**PROBLEM REQUIREMENTS**
Wherever the word "from" appears in a line of the records, copy that line.

**SUPPLIED DATA**

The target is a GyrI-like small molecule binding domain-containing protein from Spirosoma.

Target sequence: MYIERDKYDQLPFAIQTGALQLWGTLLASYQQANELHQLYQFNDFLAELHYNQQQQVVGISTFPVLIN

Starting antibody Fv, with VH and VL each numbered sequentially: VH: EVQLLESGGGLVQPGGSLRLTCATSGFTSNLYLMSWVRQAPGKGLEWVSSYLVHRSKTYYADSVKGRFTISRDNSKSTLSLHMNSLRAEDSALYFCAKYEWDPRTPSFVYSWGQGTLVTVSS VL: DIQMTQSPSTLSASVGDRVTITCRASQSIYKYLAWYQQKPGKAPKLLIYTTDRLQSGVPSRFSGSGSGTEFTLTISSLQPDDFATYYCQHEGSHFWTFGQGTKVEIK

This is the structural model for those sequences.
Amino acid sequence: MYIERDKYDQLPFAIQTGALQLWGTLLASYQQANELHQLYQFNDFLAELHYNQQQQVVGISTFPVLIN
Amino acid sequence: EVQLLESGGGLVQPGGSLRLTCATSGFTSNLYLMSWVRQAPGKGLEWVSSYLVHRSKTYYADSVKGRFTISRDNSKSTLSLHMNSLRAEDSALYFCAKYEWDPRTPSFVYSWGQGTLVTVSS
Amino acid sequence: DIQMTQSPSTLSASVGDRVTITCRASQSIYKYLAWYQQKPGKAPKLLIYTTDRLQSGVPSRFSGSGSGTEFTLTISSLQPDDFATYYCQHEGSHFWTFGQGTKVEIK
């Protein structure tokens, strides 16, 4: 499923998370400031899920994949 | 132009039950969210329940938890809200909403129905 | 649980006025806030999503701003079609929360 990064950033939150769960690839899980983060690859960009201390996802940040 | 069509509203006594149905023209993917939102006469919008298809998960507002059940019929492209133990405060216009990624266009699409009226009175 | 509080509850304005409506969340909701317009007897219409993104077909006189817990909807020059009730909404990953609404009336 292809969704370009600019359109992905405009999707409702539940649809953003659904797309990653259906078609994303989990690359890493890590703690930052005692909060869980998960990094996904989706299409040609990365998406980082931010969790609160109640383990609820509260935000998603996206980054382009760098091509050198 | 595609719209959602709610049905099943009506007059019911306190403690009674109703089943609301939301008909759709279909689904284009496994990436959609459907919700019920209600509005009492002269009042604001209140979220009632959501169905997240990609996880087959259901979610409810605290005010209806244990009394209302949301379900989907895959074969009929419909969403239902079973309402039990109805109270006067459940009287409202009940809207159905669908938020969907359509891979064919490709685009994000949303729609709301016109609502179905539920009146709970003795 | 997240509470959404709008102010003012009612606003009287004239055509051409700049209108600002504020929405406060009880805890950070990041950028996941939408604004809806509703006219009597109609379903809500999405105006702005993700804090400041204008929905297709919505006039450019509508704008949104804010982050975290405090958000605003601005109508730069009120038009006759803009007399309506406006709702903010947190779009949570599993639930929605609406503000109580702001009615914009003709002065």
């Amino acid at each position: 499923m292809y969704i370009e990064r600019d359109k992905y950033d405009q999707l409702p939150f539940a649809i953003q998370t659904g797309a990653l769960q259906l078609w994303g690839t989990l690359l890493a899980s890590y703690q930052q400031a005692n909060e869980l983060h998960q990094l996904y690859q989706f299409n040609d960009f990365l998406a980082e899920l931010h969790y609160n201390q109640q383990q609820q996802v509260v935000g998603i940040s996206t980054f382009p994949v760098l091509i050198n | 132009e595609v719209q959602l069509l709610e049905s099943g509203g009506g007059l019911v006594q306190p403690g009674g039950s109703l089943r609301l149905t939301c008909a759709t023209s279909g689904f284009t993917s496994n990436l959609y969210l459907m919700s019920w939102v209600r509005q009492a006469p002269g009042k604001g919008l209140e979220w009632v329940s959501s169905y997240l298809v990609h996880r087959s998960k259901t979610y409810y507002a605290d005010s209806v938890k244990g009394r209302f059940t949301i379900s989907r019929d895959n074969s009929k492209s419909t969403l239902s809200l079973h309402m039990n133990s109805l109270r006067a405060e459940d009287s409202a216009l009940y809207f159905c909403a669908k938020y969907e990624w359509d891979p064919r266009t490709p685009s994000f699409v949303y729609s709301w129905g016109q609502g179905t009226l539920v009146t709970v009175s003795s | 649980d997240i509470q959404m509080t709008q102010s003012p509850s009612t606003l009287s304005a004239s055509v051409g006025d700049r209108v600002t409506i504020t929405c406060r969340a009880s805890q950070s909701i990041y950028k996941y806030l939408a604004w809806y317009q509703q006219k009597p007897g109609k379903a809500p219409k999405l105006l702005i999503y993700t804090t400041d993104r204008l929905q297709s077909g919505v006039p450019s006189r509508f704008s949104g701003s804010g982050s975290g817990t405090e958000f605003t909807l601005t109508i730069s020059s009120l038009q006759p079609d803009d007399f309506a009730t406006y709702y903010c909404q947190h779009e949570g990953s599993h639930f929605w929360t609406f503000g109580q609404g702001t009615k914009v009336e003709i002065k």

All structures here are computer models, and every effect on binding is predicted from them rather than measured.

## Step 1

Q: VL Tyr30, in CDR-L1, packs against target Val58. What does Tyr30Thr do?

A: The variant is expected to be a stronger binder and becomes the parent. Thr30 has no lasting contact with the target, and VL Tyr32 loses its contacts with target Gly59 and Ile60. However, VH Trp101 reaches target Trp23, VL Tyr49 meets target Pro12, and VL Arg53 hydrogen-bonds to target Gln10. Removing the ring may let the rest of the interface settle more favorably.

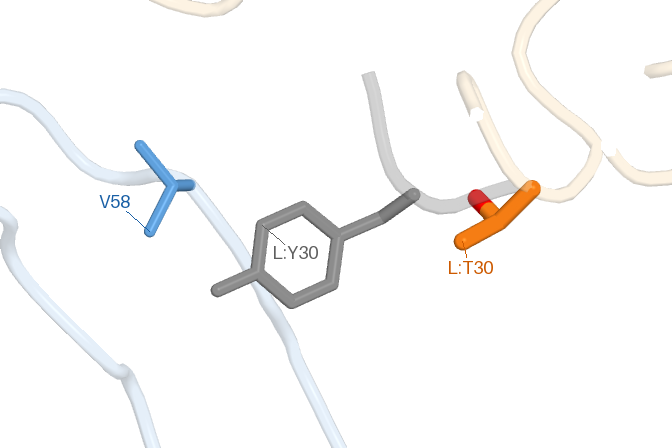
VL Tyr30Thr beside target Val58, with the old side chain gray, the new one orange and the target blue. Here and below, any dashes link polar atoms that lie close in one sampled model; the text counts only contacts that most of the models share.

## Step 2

**YOUR RESPONSE**
The target is a GyrI-like small molecule binding domain-containing protein from Spirosoma.
All structures here are computer models, and every effect on binding is predicted from them rather than measured.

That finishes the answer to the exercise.